Prediction of tensile behavior of compression therapeutic biomedical materials by mesoscale laid-in loop model

Tubular laid-in weft-knitted compression (LWC) therapeutic materials have been extensively applied in medical clinic treatment and daily healthcare management. Limited studies have explored the mechanical mechanisms through the numerical analytical models for the development and performance prediction of laid-in fabrics. This study developed the three-dimensional (3D) finite element (FE) laid-in loop model to simulate and predict the tensile behaviors of LWC materials based on the determination of geometric models and investigation of yarn mechanical properties. Through the constructed FE mesoscale models with various physical-mechanical characteristics of inlay yarn materials, it was found that the ground yarns and inlay yarns played distinct roles in producing tensile stresses under the course and wale direction of stretching strains.

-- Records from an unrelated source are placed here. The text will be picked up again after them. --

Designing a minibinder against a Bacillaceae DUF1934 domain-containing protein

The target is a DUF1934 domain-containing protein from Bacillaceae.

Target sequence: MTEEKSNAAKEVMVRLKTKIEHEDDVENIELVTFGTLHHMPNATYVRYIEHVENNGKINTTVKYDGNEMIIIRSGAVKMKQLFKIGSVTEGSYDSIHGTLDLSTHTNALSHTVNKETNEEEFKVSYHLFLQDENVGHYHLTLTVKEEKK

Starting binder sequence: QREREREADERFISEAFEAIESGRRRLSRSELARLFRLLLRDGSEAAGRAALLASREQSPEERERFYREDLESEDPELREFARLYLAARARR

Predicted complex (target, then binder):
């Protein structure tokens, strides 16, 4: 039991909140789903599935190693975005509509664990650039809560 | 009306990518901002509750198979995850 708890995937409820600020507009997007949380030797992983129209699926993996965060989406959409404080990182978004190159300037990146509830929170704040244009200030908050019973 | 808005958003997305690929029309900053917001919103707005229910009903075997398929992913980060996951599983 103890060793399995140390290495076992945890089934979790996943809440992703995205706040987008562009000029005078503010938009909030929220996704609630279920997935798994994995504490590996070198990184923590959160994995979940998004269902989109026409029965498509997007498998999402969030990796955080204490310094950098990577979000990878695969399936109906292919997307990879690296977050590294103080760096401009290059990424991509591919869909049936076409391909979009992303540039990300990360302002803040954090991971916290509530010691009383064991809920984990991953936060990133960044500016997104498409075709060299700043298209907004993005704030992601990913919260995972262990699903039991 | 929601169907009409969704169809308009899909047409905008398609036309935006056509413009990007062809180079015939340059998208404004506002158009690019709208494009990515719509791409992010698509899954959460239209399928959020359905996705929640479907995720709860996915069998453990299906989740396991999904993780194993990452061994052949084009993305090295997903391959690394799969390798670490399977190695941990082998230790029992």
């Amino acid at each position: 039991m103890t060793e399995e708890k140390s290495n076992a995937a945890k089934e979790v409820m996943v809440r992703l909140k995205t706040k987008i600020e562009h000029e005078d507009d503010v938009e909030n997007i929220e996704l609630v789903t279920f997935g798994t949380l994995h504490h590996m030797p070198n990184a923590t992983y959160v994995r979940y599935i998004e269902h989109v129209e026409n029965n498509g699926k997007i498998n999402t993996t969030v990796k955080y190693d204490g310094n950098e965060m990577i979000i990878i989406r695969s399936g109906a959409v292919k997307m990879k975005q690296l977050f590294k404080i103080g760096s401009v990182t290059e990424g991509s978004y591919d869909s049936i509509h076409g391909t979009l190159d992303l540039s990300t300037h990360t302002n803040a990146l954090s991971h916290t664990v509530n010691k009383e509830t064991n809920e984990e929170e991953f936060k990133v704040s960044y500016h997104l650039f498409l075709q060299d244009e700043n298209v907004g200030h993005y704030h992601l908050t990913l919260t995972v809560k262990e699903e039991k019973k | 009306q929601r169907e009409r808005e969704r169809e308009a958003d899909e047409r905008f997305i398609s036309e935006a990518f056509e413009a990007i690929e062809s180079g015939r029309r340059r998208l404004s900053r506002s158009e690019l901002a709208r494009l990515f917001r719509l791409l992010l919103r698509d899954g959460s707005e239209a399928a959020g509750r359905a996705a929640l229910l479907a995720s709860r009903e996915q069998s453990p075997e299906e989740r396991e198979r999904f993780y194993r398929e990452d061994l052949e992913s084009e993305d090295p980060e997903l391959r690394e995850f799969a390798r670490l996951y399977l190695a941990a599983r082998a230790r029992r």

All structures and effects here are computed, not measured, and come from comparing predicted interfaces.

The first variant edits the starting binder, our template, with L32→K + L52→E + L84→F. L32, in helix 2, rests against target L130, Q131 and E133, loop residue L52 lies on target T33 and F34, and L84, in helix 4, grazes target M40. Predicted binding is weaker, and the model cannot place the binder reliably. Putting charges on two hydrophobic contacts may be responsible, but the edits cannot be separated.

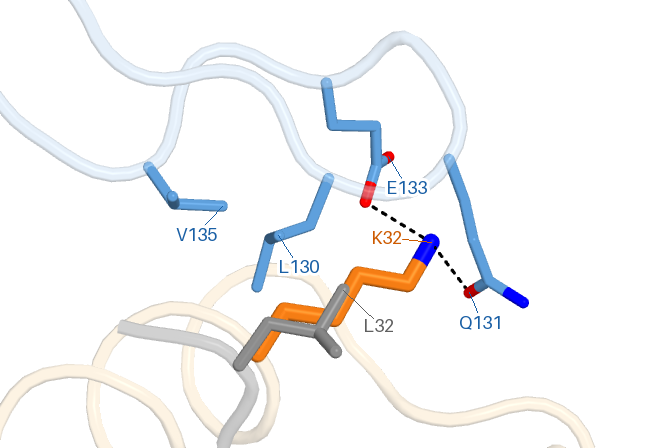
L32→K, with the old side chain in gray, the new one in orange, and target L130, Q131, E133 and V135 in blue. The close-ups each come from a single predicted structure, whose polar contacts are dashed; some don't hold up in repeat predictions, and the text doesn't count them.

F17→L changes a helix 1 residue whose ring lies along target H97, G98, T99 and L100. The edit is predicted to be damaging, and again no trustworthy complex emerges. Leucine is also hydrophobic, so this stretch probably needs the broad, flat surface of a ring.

These tensile stresses determined the selection of yarn materials for controlling the tension of laid-in knitted fabrics in end applications. Then, the interfacial pressure dosages exerted by LWC materials were quantitively obtained based on the simulated Young's moduli values and modification of Laplace's Law model. The accuracy and acceptability of proposed mechanical laid-in models (mean error: 10.22 %) and pressure prediction models (mean error: 14.70 %) were validated by the comparative studies. The simulation methods and results created a visual tool for dynamically illustrating the tensile behaviors and predicting pressure performances of the elastic therapeutic materials in functional material design of biomedical compression textiles.